No domingo (18), vídeos veiculados pela emissora estatal VTV mostraram magistrados revisando caixas de material eleitoral. “É um grande espetáculo de idas e vindas de funcionários”, declarou Repilloza, destacando que não há precedentes para uma intervenção deste tipo.
Castellanos destacou que o TSJ “não tem competência” para certificar eleições, uma vez que o único órgão autorizado a fazê-lo é a CNE. “O recurso de Maduro nunca foi conhecido, o objetivo da perícia é desconhecido e não atende aos padrões metodológicos internacionais.
Reviram caixas que não sabem o que contêm, a cadeia de custódia é desconhecida”, observou.

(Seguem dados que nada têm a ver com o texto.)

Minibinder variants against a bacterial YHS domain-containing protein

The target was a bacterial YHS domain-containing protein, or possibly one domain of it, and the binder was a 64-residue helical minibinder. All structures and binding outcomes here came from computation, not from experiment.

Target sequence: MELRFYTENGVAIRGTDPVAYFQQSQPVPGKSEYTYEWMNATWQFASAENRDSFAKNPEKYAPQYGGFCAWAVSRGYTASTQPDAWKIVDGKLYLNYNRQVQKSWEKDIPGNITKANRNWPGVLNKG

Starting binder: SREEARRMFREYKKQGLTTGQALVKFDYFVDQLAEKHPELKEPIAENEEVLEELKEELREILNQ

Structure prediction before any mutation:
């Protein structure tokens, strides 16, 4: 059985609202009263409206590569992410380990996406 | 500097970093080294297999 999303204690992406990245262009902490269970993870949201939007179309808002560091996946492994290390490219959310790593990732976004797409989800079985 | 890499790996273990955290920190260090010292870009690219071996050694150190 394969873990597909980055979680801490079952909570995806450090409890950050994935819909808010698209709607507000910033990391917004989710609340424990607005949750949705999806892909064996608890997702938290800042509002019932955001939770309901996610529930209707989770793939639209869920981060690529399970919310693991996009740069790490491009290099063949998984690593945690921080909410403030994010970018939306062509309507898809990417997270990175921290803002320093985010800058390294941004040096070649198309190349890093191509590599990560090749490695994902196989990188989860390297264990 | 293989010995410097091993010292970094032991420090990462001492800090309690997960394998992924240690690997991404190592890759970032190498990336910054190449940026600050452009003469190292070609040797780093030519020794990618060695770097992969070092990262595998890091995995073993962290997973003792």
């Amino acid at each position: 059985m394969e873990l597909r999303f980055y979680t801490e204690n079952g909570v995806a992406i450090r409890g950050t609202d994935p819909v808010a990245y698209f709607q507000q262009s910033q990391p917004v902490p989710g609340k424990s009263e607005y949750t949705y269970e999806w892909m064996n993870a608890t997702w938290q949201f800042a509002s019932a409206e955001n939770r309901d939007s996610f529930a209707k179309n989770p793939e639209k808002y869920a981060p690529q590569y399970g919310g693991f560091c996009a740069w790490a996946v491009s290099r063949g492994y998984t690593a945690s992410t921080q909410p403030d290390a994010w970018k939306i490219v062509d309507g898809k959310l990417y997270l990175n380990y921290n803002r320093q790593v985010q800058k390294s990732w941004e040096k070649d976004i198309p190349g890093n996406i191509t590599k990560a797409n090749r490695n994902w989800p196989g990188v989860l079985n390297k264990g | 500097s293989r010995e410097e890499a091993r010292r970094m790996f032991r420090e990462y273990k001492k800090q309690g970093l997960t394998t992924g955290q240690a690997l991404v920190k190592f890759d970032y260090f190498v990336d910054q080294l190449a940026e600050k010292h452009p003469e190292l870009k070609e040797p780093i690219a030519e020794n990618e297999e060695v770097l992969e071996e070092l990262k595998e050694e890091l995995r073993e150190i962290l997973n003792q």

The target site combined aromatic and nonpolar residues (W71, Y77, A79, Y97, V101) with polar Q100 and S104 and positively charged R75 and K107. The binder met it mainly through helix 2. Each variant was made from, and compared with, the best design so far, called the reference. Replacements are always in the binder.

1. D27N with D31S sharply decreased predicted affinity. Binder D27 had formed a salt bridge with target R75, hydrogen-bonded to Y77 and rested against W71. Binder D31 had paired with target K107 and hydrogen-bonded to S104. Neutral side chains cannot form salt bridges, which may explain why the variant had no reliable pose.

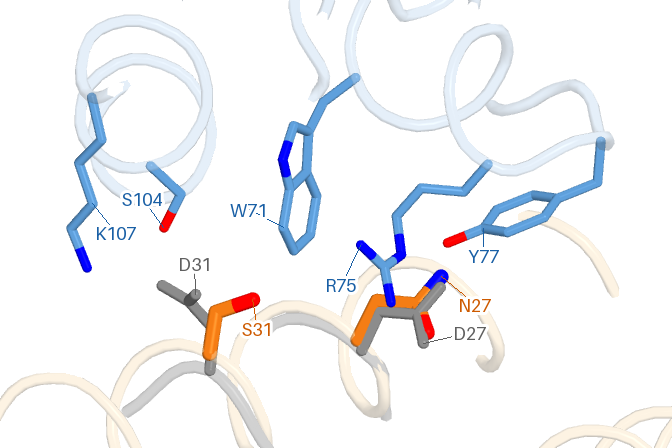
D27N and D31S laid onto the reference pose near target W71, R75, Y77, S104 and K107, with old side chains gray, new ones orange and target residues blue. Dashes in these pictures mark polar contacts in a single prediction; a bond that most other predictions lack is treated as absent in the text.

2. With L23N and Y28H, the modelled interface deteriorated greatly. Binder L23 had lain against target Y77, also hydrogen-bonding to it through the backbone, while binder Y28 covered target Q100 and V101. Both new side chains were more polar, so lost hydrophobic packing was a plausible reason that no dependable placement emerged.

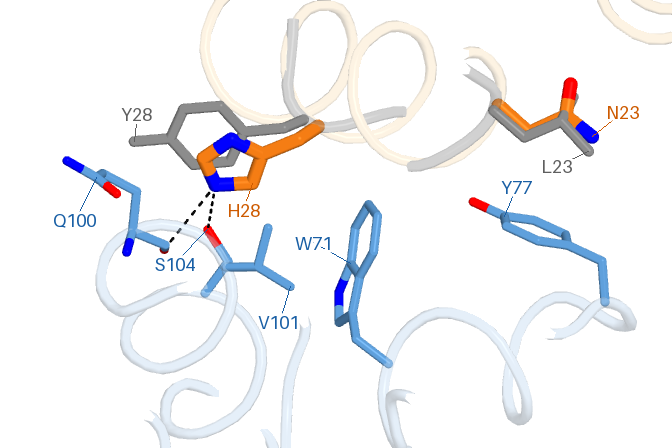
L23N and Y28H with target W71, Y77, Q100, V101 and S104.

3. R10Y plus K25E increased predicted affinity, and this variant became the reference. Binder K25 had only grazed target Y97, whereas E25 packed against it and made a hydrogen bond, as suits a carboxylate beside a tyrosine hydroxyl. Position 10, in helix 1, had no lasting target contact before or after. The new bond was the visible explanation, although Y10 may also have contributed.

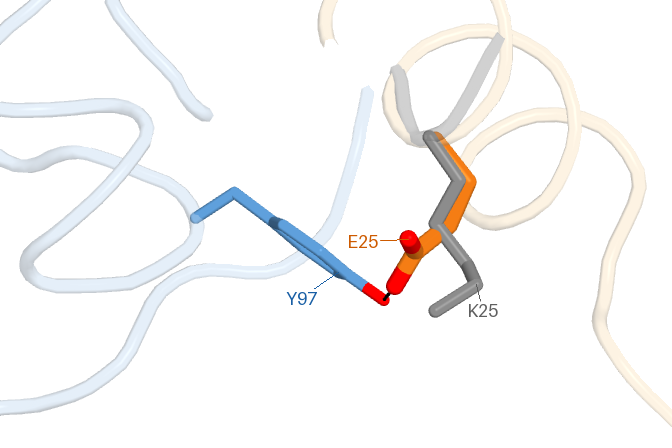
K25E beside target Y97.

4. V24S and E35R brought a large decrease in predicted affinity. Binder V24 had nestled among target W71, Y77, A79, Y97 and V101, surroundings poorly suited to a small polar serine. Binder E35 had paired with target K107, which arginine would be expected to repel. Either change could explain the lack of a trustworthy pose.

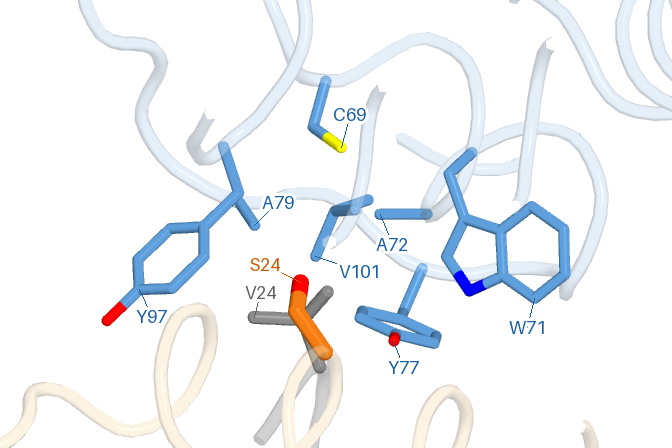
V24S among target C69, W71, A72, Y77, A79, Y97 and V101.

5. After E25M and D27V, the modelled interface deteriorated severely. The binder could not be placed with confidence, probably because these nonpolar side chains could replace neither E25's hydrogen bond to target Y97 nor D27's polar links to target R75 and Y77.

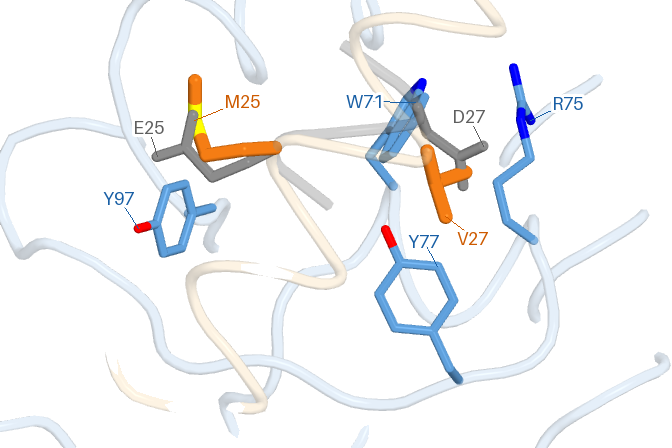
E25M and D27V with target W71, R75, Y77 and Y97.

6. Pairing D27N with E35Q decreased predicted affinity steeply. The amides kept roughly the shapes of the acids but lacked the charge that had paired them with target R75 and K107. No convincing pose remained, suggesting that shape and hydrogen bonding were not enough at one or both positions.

Martínez concordou que não se sabe o que o TSJ analisou nem quais são os critérios metodológicos para comparação dos artigos. “E o mais importante é que não foi feito nenhum tipo de verificação que sugira que está a ser revista a autenticidade do material apresentado pela CNE, que foi utilizado no dia 28 de julho. O TSJ aceita que o material e as bases de dados sejam aqueles gerados no dia 28 de julho”, acrescentou.
Para este processo, o Tribunal não convocou os auditores dos partidos que participaram da eleição.
Em vez disso, segundo a VTV, os magistrados foram acompanhados por especialistas e observadores internacionais, incluindo o Observatório Parlamentar Eleitoral para a Integração Regional (OPEIR, da sigla em espanhol) e o Conselho de Peritos Eleitorais da América Latina (CEELA, da sigla em espanhol). .
Ambos os órgãos, que não possuem site, aceitaram os convites da CNE para participarem como observadores nas eleições, elogiando o sistema venezuelano, e foram apontados pela falta de questionamento do processo.